US Defense Secretary Donald H. Rumsfeld defended on Thursday his decision to hold an Iraqi prisoner without notifying international authorities in an apparent violation of the Geneva Convention, saying the detainee was treated humanely.
"I was requested by the director of Central Intelligence to take custody of an Iraqi national who was believed to be a high-ranking member of Ansar al-Islam," Rumsfeld said at a news conference.
"We were asked to not immediately register the individual. And we did that," he said. "He has been treated humanely."
The Pentagon earlier confirmed a New York Times report that Rumsfeld, acting at the request of CIA Director George J. Tenet, ordered military officials in Iraq last November to hold a man suspected of being a senior Iraqi terrorist at a high-level detention center there but not list him on the prison's rolls.
The suspect has been held since then without being given an identification number and without the International Committee of the Red Cross (ICRC) being notified, Pentagon spokesman Bryan Whitman said.
This prisoner and other "ghost detainees" were hidden largely to prevent the ICRC from monitoring their treatment and conditions, other officials said. This prisoner, who has not be named, is believed to be the first to have been kept off the books at the orders of Rumsfeld and Tenet.
Maj. Gen.
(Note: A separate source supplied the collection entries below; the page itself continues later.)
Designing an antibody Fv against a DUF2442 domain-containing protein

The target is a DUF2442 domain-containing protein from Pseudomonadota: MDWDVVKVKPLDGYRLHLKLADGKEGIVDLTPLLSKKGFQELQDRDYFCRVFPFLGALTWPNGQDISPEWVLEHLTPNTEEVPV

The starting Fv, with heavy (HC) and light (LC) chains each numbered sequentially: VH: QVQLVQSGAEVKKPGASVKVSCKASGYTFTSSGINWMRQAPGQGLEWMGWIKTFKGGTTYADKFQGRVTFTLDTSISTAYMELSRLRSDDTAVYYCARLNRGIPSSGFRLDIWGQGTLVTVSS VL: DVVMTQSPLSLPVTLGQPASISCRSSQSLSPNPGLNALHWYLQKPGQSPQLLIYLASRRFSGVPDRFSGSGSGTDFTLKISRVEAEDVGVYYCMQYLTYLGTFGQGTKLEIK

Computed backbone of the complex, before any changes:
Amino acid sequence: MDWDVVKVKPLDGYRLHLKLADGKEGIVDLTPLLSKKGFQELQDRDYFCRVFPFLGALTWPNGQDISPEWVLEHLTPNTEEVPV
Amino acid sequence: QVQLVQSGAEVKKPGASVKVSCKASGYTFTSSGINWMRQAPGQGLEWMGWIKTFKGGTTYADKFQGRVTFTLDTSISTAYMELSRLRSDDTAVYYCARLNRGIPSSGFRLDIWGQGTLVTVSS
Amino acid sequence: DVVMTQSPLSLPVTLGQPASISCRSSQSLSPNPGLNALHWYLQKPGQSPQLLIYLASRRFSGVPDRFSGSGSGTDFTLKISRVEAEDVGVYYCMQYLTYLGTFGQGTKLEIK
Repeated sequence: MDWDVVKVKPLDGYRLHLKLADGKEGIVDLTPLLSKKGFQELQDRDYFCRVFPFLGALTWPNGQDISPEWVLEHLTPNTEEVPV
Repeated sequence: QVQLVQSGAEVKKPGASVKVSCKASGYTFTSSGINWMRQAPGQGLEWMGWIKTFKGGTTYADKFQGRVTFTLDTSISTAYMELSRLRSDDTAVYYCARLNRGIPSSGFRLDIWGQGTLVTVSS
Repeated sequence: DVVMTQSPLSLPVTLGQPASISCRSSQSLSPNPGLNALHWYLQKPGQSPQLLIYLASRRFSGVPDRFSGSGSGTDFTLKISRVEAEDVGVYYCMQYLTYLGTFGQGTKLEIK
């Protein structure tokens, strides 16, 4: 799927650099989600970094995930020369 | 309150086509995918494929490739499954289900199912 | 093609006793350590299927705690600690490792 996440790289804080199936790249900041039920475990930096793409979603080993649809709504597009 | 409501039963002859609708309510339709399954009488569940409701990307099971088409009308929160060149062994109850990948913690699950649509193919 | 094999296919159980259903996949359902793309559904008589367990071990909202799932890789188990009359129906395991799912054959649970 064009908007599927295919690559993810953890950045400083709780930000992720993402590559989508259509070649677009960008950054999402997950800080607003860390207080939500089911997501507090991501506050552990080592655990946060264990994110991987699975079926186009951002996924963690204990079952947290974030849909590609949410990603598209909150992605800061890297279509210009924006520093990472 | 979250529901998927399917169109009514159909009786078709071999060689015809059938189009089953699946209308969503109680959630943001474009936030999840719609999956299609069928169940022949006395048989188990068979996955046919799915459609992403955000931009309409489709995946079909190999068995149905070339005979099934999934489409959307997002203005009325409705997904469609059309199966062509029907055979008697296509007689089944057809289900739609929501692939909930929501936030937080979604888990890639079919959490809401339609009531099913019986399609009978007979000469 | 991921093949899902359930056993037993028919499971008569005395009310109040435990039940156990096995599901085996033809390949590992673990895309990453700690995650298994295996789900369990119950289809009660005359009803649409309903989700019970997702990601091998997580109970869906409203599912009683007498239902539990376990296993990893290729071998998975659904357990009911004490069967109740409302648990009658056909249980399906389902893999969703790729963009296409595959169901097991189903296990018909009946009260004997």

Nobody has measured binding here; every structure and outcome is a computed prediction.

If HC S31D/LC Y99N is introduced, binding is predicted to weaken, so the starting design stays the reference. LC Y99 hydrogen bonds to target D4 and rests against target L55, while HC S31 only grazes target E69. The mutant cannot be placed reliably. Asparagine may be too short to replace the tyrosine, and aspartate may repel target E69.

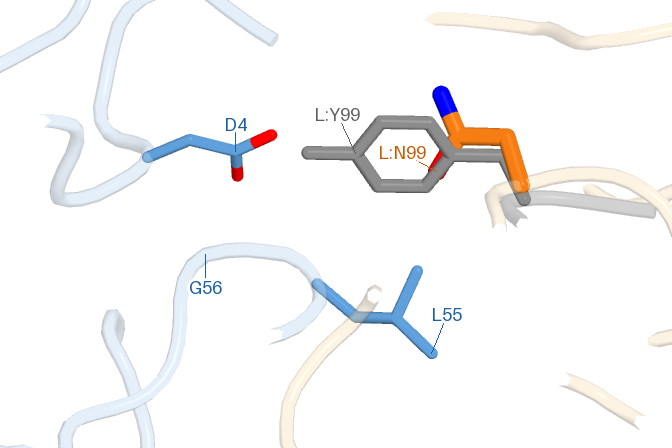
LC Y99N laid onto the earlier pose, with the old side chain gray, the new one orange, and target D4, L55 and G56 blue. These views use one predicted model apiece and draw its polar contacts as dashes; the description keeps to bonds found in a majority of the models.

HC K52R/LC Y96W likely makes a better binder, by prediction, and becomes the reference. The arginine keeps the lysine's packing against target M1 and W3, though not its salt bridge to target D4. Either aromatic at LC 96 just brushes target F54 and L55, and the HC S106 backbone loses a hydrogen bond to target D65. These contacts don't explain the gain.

Antonio Taguba, the US Army officer who investigated abuses at the Abu Ghraib prison near Baghdad, criticized the practice in his report in March of allowing "ghost detainees" as "deceptive, contrary to Army doctrine, and in violation of international law."
Seven months later, the detainee -- a reputed senior officer of Ansar al-Islam, a group the United States has linked to al Qaeda, is still languishing at the prison but only been questioned once while in detention, the New York Times said.
Whitman said the Pentagon has taken steps to rectify the situation, acknowledging that it should have notified the ICRC about the detainee earlier.